| ACTIVITY |
Bring together every line in the data that includes "enough".

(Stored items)
******************************

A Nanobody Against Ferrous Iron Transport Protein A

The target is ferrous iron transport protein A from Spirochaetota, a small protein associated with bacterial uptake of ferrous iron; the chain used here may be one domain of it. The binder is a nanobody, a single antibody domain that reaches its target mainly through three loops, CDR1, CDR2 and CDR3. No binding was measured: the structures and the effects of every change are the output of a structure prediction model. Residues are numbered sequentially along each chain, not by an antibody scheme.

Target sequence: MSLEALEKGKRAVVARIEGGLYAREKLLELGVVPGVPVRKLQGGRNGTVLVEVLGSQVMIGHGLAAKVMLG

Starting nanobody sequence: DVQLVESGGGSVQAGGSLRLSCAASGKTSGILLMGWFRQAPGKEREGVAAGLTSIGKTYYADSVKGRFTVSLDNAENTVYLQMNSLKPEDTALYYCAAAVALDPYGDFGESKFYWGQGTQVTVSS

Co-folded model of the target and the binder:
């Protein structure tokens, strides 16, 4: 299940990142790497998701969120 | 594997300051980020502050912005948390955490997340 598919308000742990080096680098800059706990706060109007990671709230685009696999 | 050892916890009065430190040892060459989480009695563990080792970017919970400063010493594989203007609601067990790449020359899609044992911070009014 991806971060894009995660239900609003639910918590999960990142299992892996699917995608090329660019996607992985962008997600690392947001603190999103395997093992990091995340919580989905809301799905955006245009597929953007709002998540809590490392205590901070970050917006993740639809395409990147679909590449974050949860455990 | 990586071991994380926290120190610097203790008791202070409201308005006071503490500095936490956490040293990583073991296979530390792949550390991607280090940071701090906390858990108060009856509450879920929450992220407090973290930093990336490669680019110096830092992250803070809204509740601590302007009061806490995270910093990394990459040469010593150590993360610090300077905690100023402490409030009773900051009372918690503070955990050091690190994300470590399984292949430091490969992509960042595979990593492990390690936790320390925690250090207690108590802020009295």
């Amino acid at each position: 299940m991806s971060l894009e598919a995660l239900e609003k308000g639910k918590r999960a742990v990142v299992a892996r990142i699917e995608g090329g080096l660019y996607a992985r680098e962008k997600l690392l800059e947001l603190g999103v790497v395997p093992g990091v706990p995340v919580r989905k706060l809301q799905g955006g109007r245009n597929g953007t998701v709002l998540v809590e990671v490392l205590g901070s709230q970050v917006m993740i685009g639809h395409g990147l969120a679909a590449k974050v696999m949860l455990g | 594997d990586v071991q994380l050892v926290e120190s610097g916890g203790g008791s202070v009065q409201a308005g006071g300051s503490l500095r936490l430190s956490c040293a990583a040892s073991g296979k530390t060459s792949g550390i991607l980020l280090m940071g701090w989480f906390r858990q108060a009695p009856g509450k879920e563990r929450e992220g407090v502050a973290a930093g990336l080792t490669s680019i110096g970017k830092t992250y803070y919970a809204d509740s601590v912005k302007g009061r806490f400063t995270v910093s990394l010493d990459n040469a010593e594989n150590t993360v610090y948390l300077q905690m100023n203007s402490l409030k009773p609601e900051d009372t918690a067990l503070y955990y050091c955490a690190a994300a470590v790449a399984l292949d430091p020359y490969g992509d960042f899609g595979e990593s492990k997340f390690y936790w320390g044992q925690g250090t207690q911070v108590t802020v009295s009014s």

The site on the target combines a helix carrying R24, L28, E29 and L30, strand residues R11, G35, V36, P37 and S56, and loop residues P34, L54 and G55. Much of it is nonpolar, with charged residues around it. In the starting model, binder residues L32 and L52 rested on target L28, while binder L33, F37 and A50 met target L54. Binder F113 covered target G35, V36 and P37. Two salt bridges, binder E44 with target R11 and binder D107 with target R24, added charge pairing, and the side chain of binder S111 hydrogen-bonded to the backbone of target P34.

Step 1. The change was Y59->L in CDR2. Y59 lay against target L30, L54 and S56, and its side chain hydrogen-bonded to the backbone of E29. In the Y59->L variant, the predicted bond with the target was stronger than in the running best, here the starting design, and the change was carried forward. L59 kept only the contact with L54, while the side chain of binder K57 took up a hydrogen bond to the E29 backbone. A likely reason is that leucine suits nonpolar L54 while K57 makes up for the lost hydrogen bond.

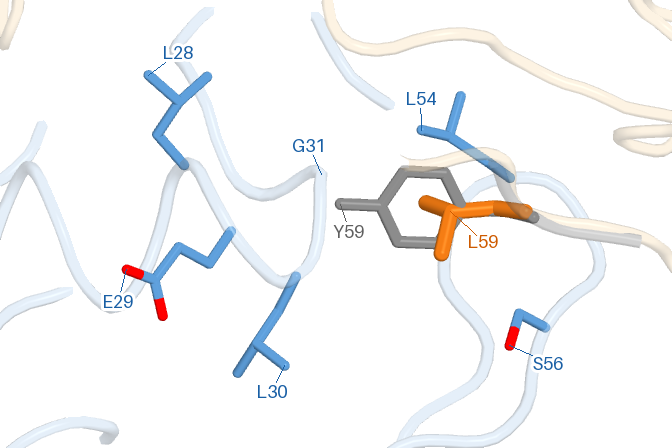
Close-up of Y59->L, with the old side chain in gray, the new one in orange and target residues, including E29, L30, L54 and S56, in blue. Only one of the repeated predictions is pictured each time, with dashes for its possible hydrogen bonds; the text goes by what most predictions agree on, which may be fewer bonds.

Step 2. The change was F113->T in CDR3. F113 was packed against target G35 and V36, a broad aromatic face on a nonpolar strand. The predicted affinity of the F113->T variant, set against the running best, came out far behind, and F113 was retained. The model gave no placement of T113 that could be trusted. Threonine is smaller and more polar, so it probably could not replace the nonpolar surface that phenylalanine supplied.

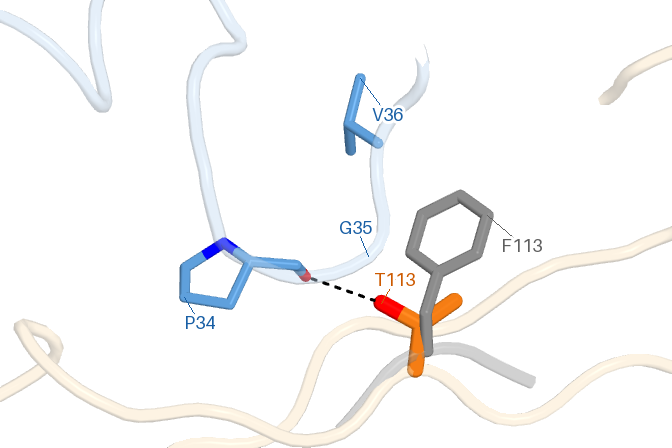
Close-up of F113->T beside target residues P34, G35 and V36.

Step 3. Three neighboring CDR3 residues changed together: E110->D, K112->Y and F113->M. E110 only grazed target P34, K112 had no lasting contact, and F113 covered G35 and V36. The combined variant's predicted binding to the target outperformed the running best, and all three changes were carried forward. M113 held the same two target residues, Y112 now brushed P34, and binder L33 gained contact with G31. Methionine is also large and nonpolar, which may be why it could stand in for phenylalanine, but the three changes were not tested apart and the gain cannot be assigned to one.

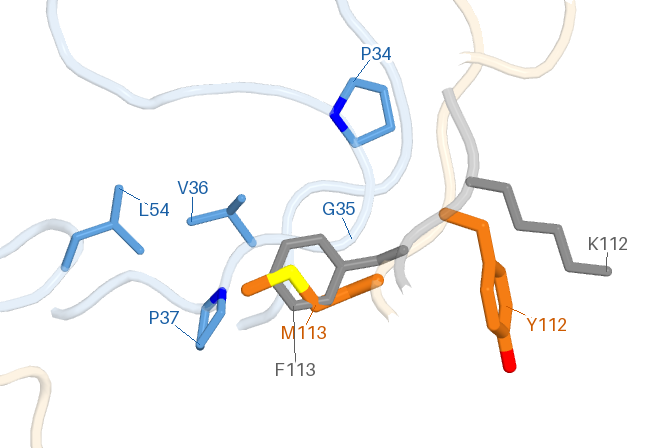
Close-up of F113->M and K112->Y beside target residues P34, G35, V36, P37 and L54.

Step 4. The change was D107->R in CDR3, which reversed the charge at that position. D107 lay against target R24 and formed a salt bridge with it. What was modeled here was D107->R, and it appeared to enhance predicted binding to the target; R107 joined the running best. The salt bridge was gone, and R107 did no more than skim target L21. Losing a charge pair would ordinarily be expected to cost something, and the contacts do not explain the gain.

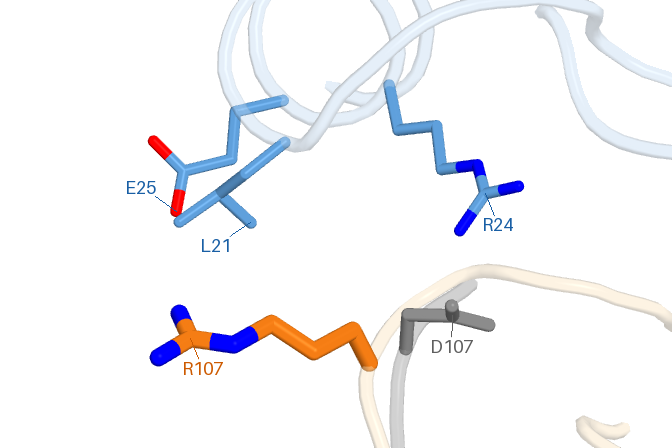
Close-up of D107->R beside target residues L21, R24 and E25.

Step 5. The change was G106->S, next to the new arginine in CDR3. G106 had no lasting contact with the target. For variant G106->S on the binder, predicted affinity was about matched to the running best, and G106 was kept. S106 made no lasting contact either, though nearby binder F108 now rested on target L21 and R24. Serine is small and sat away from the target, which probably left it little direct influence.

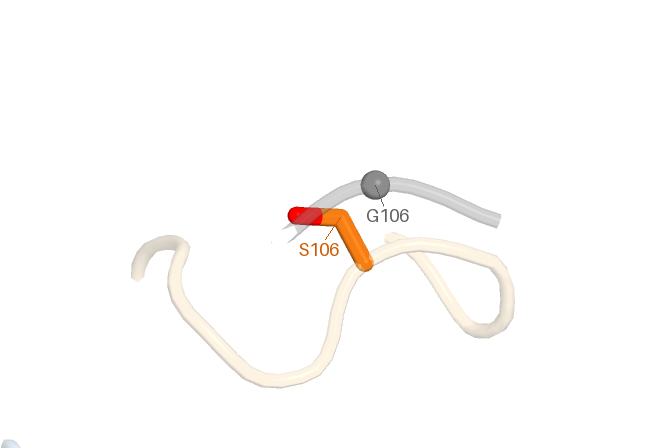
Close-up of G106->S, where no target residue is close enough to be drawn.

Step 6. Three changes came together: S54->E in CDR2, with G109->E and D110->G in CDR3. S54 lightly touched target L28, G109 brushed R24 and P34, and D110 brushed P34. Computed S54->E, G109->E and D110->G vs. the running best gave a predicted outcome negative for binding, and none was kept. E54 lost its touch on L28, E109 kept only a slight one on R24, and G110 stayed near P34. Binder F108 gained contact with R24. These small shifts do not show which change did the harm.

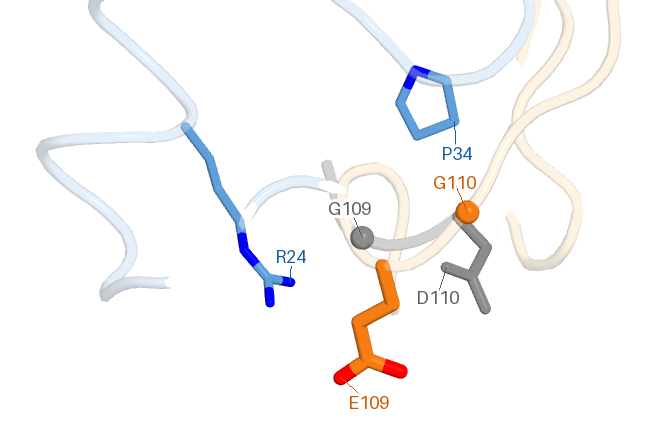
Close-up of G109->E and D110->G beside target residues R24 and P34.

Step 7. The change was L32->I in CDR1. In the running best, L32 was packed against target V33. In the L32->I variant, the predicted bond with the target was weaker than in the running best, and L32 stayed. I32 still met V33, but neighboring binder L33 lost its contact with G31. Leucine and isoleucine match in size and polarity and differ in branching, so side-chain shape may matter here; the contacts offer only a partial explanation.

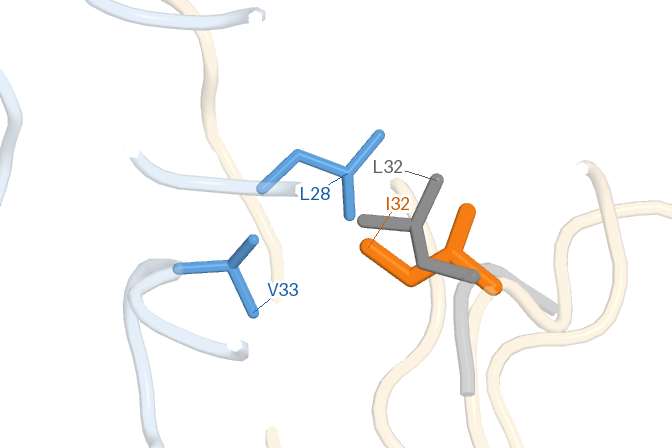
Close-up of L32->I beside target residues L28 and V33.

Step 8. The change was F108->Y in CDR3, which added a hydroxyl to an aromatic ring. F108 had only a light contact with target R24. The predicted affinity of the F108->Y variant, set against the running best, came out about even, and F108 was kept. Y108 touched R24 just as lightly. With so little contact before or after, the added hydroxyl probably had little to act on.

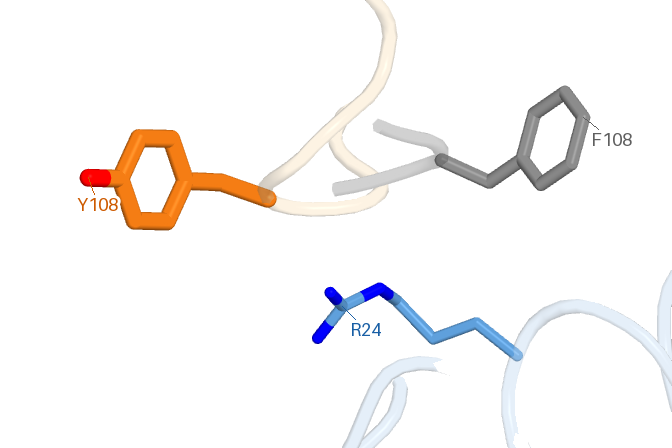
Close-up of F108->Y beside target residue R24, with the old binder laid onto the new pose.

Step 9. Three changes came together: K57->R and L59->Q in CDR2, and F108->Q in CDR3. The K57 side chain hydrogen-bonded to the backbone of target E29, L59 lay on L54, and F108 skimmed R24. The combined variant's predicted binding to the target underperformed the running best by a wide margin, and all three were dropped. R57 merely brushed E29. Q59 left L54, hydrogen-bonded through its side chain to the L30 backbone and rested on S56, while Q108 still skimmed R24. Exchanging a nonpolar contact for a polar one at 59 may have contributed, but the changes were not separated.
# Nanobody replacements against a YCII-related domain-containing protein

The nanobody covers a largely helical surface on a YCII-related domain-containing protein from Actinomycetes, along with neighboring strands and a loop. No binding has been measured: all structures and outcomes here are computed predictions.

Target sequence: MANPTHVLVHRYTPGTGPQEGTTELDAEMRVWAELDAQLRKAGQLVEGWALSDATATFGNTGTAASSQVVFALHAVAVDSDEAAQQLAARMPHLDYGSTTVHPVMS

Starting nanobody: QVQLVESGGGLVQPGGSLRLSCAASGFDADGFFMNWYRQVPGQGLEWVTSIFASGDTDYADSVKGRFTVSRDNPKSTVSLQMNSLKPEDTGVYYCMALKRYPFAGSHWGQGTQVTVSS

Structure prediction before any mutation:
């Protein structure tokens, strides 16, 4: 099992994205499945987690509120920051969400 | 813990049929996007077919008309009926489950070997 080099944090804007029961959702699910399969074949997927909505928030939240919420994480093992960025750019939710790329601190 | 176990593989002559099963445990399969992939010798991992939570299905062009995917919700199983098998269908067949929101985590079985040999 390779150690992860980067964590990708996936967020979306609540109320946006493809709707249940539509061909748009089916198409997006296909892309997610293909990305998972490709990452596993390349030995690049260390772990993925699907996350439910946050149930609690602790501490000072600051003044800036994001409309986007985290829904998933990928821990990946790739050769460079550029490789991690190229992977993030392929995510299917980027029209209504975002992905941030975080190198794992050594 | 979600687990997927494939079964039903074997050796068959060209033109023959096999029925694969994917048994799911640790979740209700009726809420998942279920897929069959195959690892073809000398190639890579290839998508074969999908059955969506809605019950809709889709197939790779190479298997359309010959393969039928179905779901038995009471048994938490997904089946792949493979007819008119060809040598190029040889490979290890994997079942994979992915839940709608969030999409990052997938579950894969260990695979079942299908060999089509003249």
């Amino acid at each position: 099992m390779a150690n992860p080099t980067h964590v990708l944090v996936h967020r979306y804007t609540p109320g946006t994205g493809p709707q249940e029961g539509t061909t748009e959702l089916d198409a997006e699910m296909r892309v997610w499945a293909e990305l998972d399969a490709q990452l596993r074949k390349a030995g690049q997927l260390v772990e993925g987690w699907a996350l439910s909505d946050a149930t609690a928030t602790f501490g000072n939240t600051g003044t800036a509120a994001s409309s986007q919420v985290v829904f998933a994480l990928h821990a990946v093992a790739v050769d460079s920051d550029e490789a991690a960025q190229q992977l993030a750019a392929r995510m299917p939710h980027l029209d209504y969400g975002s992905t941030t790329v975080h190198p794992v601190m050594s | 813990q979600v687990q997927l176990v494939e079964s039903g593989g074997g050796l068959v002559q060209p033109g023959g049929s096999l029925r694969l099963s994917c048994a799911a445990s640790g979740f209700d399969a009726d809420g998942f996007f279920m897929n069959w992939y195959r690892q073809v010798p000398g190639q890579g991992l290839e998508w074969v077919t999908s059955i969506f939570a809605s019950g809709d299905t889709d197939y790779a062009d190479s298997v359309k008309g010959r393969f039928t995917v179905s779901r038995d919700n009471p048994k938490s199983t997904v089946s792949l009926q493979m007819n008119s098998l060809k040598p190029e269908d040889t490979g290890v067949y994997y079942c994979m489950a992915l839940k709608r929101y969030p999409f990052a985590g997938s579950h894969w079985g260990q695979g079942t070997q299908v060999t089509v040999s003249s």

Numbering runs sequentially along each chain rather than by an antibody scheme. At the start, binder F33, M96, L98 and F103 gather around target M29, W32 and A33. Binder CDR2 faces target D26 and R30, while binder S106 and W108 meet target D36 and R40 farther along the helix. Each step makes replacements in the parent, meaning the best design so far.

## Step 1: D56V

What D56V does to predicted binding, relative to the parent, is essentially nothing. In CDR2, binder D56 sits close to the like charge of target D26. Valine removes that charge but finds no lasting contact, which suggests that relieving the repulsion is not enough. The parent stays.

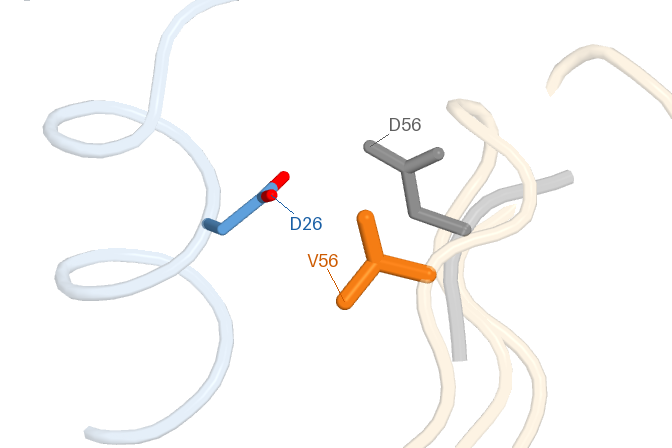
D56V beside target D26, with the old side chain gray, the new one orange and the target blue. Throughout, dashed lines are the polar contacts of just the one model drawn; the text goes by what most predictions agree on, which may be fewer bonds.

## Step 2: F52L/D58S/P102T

******************************

| EXERCISE OUTPUT |
Close-up of G106->S, where no target residue is close enough to be drawn.
What D56V does to predicted binding, relative to the parent, is essentially nothing. In CDR2, binder D56 sits close to the like charge of target D26. Valine removes that charge but finds no lasting contact, which suggests that relieving the repulsion is not enough. The parent stays.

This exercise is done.